The rhoptries are a pair of club shaped organelles that contain the apical membrane antigen 1 (AMA-1) which is presumed to bind to red cells because antibodies to it block invasion, high molecular weight Rhop proteins and low molecular weight RAP proteins, and several proteases. After discharge of micronemes and rhoptries a tight junction forms, the merozoite glides forward by means of its actin-myosin motor, and the red cell membrane invaginates to enclose the merozoite within a parasitophorous vacuolar membrane (PVM). The entire process takes less than a minute. The critical role of the actin-myosin motor in entry has been demonstrated by the use of cytochalasin B: drug-treated merozoites attach but do not enter. It may be that the rhoptry constituents bind to the red cell or the merozoite to promote adhesion or to facilitate expansion of the PVM.
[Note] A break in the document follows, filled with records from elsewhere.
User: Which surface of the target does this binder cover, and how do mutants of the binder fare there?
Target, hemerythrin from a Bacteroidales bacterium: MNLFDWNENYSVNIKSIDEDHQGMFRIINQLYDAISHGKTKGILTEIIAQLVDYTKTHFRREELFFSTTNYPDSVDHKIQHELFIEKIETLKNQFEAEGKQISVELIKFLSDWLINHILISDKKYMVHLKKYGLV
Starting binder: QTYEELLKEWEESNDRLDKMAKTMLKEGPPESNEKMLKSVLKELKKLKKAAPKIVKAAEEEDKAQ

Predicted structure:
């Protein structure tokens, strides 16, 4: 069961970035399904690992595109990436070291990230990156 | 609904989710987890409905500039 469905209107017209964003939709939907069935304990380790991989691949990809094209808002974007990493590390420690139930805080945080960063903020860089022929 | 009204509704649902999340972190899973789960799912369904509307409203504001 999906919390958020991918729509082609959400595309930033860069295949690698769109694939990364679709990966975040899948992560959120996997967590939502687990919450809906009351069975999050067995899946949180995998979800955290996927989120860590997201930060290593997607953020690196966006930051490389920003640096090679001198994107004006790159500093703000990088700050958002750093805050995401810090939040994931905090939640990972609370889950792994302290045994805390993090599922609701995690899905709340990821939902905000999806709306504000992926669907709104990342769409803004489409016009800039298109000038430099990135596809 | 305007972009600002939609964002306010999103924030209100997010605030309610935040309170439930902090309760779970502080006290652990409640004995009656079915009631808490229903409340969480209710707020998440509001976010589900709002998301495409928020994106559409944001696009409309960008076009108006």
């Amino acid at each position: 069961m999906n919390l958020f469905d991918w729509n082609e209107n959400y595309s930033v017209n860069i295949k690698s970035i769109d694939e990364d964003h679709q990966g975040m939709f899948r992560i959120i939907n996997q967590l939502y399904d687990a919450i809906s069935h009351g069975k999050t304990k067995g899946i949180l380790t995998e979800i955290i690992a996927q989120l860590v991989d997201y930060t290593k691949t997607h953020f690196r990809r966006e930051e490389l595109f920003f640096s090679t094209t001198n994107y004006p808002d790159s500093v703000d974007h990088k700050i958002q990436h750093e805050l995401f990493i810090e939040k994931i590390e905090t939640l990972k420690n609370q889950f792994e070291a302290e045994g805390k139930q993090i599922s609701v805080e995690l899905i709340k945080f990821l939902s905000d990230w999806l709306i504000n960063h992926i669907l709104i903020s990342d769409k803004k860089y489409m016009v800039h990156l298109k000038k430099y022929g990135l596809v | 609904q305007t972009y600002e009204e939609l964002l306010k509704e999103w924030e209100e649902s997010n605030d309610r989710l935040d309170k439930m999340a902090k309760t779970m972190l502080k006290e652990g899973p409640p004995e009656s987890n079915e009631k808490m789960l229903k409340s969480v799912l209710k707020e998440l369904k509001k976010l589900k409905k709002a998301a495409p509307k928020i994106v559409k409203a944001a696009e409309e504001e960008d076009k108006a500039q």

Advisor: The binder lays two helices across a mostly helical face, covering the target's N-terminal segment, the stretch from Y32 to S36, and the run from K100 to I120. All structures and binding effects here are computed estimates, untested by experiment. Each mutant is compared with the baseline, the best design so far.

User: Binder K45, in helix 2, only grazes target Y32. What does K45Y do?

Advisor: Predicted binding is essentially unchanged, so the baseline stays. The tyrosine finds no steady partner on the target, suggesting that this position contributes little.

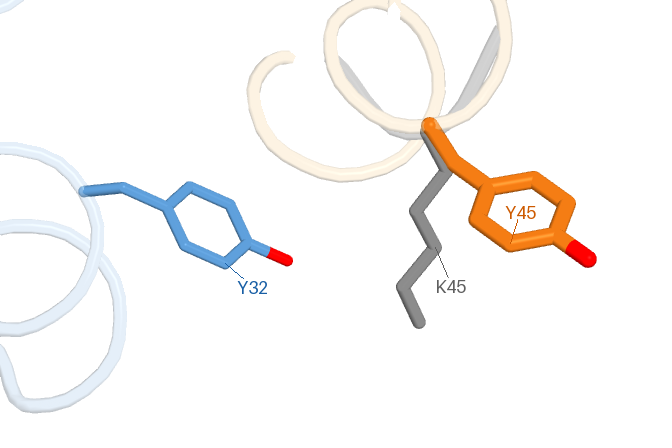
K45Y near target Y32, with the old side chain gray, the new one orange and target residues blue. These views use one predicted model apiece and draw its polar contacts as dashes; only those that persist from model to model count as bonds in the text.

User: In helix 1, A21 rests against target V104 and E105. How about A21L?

From Malaria (Ed. I. Sherman) ASM Press, Wash.
D.C. 1998
When the merozoite has entered the red blood cell the microspheres move to the parasite’s surface, passing through the pellicular complex of membranes, releasing their contents by exocytosis into the vacuolar space, and this promotes the expansion of the PVM. Numerous microsphere proteins including RESA (ring erythrocyte surface antigen) and two subtilisin-like serine proteases have been isolated and localized to these 80nm spherical bodies.
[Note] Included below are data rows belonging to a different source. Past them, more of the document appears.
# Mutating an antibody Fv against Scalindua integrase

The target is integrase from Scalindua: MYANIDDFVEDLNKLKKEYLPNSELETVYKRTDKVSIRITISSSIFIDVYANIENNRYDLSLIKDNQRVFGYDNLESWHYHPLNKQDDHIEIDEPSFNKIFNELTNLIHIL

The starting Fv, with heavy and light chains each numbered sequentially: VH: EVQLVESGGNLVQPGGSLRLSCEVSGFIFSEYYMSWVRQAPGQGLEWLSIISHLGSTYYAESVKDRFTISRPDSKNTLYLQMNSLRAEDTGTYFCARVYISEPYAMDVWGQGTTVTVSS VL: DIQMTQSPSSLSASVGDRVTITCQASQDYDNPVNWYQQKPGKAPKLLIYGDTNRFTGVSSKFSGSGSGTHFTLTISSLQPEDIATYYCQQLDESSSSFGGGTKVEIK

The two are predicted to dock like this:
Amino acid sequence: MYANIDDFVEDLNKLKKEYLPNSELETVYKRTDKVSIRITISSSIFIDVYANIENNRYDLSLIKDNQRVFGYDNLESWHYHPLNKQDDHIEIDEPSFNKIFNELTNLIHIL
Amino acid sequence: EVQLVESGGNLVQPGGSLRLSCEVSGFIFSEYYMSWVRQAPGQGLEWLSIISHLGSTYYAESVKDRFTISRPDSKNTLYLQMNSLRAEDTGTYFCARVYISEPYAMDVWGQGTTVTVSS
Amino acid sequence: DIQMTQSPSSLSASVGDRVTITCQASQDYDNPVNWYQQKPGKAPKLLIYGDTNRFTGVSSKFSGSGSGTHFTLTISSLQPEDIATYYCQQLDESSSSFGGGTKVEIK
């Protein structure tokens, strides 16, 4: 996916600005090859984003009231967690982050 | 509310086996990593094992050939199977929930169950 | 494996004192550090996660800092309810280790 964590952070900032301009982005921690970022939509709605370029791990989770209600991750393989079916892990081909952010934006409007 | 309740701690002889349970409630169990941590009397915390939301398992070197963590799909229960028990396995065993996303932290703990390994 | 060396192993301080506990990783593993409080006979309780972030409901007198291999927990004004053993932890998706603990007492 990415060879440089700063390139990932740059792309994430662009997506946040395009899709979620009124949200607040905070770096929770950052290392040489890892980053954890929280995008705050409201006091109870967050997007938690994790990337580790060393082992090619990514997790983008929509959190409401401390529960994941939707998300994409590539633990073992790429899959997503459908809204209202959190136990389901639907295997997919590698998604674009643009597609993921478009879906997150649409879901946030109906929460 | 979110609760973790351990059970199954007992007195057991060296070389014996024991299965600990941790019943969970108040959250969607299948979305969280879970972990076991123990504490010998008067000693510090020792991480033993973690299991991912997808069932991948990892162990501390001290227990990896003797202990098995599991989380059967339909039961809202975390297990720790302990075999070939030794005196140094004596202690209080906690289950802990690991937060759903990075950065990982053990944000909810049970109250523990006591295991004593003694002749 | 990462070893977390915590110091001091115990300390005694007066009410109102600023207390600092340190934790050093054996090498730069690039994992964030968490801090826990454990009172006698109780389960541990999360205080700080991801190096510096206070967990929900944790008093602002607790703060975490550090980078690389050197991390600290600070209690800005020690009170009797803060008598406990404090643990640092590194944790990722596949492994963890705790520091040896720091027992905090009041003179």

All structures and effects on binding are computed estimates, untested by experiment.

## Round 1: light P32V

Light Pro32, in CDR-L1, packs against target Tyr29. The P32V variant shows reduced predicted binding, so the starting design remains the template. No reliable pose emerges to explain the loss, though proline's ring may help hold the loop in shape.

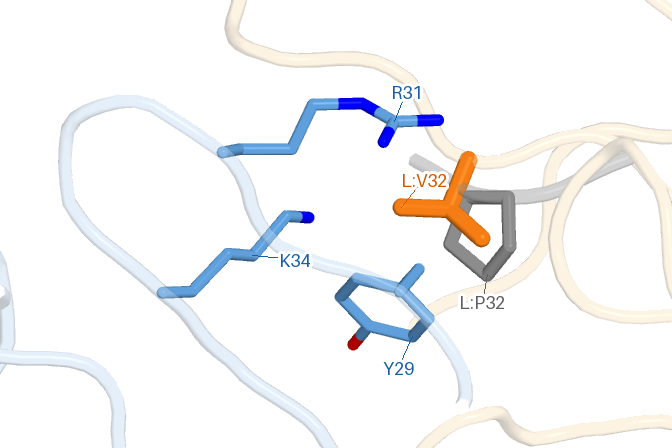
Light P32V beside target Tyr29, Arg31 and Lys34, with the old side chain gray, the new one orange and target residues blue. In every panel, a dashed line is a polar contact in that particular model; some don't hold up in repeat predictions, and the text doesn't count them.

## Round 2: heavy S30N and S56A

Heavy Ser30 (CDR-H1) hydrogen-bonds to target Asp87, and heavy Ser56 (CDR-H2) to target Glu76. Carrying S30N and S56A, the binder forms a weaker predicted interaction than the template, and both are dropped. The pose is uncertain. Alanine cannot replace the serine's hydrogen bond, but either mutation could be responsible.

The feeding and growing stage, the trophozoite
Once enclosed by the parasitophorous vacuolar membrane the merozoite de-differentiates, losing its apical organelles, and the pellicular complex. Devoid of the rigid pellicle it becomes the uninucleate ameboid feeding stage or trophozoite.
Some of the invaginations and extensions of the trophozoite surface can be quite large and after staining with a Romanowsky (such as Giemsa or Wright) stain and examination by light microscopy they resemble a signet ring, and therefore are referred to as ring forms. The trophozoite ingests host cell cytoplasm through a specialized circular feeding organelle, the cytostome. The host cell cytoplasm (principally hemoglobin) enters the cytostomal cavity; a bulge is pinched off opposite the cytostomal opening together with the cytostomal wall creating a food vacuole within the cytoplasm of the trophozoite. The acidic (pH 5.0-5.4) food vacuole contains at least three proteases, falcipain and plasmepsin I and II. Proteolysis of hemoglobin is an ordered process with plasmepsin I, an aspartic acid protease, cleaving native hemoglobin and plasmepsin II and falcipain, acidic cysteine proteases, cleaving denatured hemoglobin.
It is not clear whether the hemoglobin is fully degraded to amino acids or whether peptides derived from globin are transported from the food vacuole into the cytoplasm where they are further hydrolyzed. Inhibition of plasmepsin and falcipain activity results in parasite death. Work is in progress to crystallize these proteases and to use the derived structures to design novel antimalarials.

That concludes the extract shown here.